When I tried the cinnamon ones I'd gotten the Earth Balance, but I also threw in 1 tsp. baking soda, since I figured scones in general have leavening and I've done better recently with baking soda than powder. Also, with the lemon juice i thought it would work. They came out great, although pretty light for how I remember scones and not so flaky as crumby. The flour I used was a little different too. I ran out of sorghum and used some millet, and I used premixed other flours instead of this recipe's mix.

I'm really wondering on a baking chemistry level though, how they come out well for you without baking powder or soda. Where is the air coming from so they're not dense?

Cindy - Good to know about the coconut oil vs Earth Balance and the baking soda. I'm going to have to experiment a little with the baking soda and baking powder. I like scones dense because that's how I remember them from my non-GF days and these are definitely dense. I wonder if aerating the flour (because I usually whisk the dry ingredients together) is the reason they aren't too dense. Also, they have a crumb, not a flake, but they aren't crumbly.

Dec 11, 2009 | Unregistered CommenterCindy

I'm not sure it was that coconut oil was bad, or that I over worked them. I'm planning on experimenting more.

Dec 11, 2009 | Unregistered CommenterCindy

These scones look gorgeous. Just added them to my list of recipes to try! Thank you so so much!


May 29, 2010 | Unregistered CommenterDesi Domo

What type of coconut milk did you use? So Delicious or canned? If canned, lite or full fat?
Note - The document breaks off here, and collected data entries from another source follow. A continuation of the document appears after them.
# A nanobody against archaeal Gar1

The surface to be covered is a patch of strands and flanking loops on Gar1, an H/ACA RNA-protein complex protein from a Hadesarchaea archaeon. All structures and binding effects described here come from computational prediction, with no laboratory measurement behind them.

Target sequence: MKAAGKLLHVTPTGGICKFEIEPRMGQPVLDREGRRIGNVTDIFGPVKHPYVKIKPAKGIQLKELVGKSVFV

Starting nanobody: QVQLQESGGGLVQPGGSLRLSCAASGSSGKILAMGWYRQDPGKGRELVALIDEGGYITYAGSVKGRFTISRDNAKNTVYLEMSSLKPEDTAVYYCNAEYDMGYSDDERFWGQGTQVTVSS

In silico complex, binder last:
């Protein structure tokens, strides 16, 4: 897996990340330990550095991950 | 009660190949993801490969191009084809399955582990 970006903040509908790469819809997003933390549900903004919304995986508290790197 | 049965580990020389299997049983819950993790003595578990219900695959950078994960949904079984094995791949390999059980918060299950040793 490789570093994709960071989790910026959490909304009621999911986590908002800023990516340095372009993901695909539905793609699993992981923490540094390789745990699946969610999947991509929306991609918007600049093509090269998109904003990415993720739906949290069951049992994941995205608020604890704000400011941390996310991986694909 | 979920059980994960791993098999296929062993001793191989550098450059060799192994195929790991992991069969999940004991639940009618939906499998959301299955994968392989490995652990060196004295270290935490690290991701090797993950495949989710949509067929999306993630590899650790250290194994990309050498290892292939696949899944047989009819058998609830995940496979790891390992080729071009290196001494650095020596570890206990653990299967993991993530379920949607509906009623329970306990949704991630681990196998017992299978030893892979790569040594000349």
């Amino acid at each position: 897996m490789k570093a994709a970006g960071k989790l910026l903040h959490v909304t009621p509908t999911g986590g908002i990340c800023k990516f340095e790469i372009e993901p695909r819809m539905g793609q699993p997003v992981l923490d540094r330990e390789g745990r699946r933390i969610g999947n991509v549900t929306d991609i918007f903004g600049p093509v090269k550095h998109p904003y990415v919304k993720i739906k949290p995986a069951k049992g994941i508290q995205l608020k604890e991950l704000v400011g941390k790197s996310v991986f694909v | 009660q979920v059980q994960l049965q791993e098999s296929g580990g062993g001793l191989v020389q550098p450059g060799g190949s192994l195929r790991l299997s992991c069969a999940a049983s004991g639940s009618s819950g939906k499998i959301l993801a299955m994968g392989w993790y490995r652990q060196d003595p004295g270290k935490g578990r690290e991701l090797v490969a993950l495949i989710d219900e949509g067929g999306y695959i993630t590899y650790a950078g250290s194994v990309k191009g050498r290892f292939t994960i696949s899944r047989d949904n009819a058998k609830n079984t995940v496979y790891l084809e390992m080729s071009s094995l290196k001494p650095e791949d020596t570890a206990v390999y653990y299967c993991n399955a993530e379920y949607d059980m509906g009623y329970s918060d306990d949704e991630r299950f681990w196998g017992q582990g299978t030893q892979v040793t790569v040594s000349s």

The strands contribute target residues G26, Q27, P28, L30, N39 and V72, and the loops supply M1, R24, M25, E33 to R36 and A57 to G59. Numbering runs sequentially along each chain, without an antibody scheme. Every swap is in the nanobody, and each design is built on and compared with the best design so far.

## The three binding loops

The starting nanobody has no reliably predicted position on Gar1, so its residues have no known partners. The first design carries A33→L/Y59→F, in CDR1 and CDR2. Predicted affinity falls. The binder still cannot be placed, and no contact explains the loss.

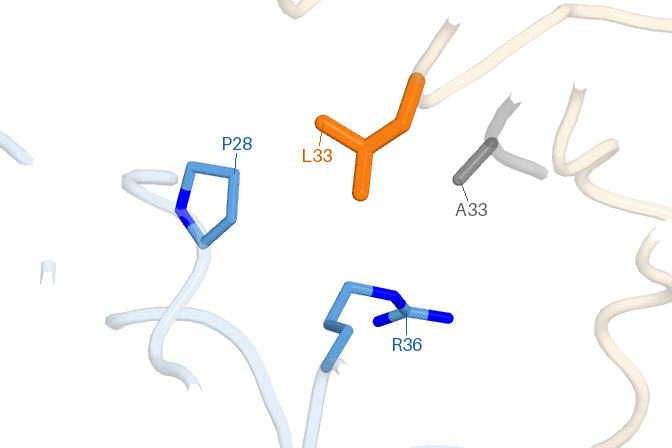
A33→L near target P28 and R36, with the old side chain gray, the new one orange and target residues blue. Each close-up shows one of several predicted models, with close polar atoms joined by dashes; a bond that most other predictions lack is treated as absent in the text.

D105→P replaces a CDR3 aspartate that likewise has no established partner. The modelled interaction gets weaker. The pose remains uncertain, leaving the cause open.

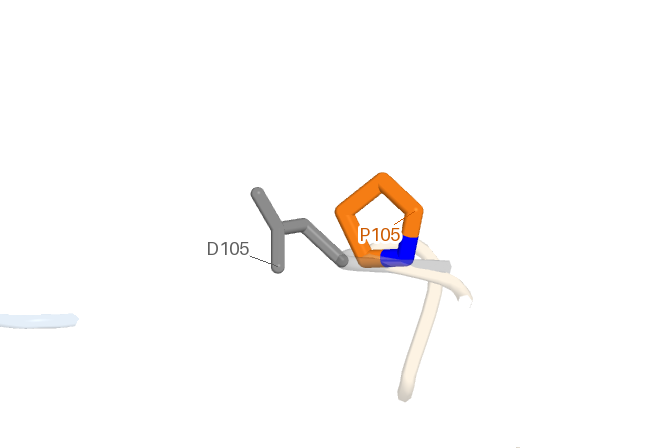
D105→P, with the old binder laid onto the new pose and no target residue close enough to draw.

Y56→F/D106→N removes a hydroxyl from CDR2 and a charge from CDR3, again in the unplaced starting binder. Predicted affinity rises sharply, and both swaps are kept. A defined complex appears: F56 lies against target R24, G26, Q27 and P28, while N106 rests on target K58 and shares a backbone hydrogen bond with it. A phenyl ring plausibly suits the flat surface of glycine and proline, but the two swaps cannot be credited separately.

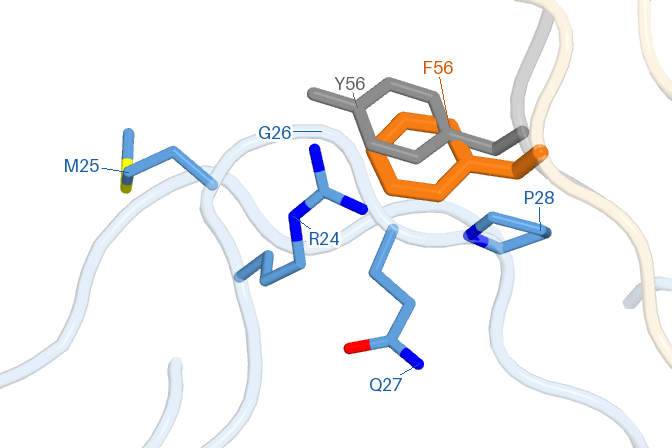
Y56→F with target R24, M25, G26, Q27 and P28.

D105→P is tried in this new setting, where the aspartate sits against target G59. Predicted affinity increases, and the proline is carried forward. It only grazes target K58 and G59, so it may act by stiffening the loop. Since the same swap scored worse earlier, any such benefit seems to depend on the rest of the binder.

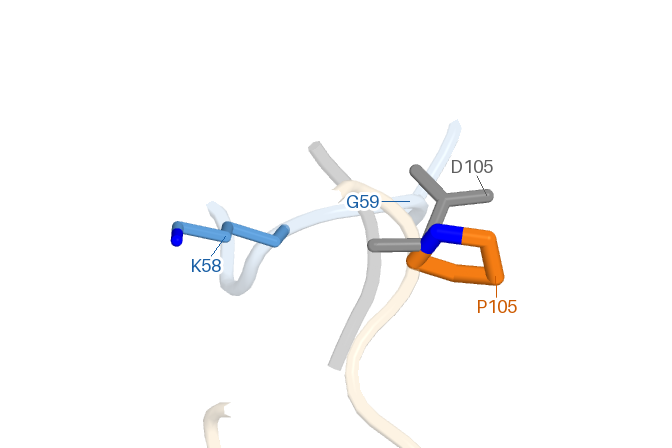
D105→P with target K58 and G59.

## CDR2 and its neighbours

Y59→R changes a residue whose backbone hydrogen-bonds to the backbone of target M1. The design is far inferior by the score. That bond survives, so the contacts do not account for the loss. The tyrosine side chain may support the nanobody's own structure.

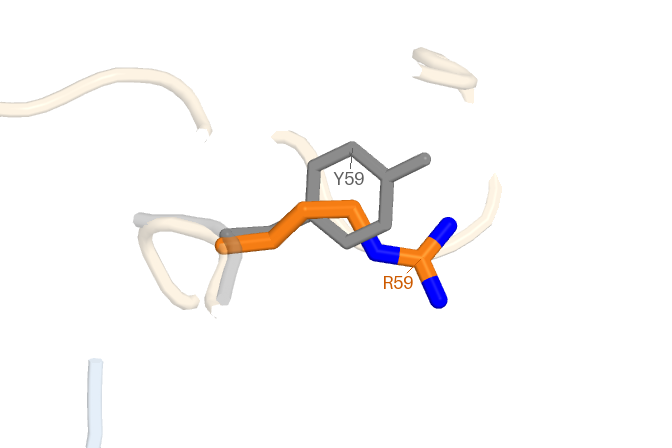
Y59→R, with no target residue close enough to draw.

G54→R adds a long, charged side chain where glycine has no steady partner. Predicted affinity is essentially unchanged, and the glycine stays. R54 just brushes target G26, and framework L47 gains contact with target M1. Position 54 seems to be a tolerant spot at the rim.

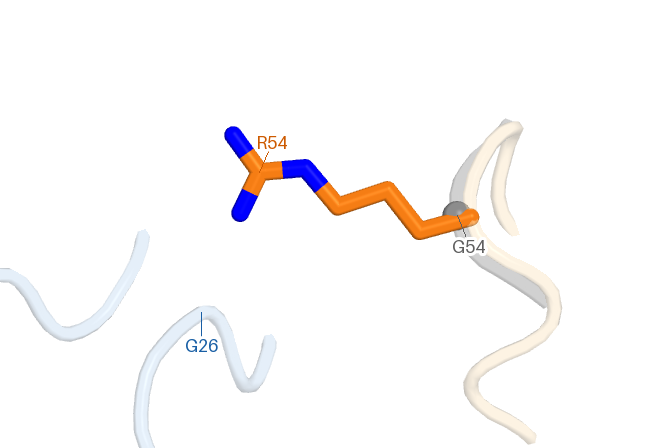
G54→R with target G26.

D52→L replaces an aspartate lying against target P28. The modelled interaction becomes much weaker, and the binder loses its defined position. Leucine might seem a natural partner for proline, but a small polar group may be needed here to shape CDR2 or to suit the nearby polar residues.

Oct 26, 2010 | Unregistered CommenterDana

Dana - I usually use full fat coconut milk. I haven't used So Delicious yet. However, I think you could try these with lite coconut milk or even hemp milk. For that matter, you could try them with the So Delicious. I just picked the full fat coconut milk to mimic heavy cream. That's kind of my rule of thumb: heavy cream = full fat coconut milk, half/half or whole milk = lite coconut milk or hemp milk, skim milk = rice milk. I do play around with these and sometimes just use what I have in my cupboard.

Oct 26, 2010 | Registered CommenterNancy Kohler

I've been visiting this blog and I think you must add buy viagra at the blogroll to improve this blog! All is about good characteristics and we can't ignore the influence about it.

Mar 29, 2011 | Unregistered CommenterJosh

I made these tonight as a dessert. I sub'd coconut flour for the rice flours straight across (not gritty that way). I sub'd the sugars with 3 T + 1 tsp Agave, and I sub'd the buttery spread with 3 T of olive oil. And since I had already skimmed the cream off the top of the coconut milk for another recipe, I used the coconut "water" in place of the coconut "milk". :) My boys devoured them! Smooth, great texture, flaky - just exactly what I was looking for in a scone, without all the stuff that we can't have. Thank you!!

Apr 29, 2011 | Unregistered CommenterWendy

I tried to make these twice but they were did not rise and stayed mucky on the inside and hard on the outside. Am I adding too much coconut milk? Help!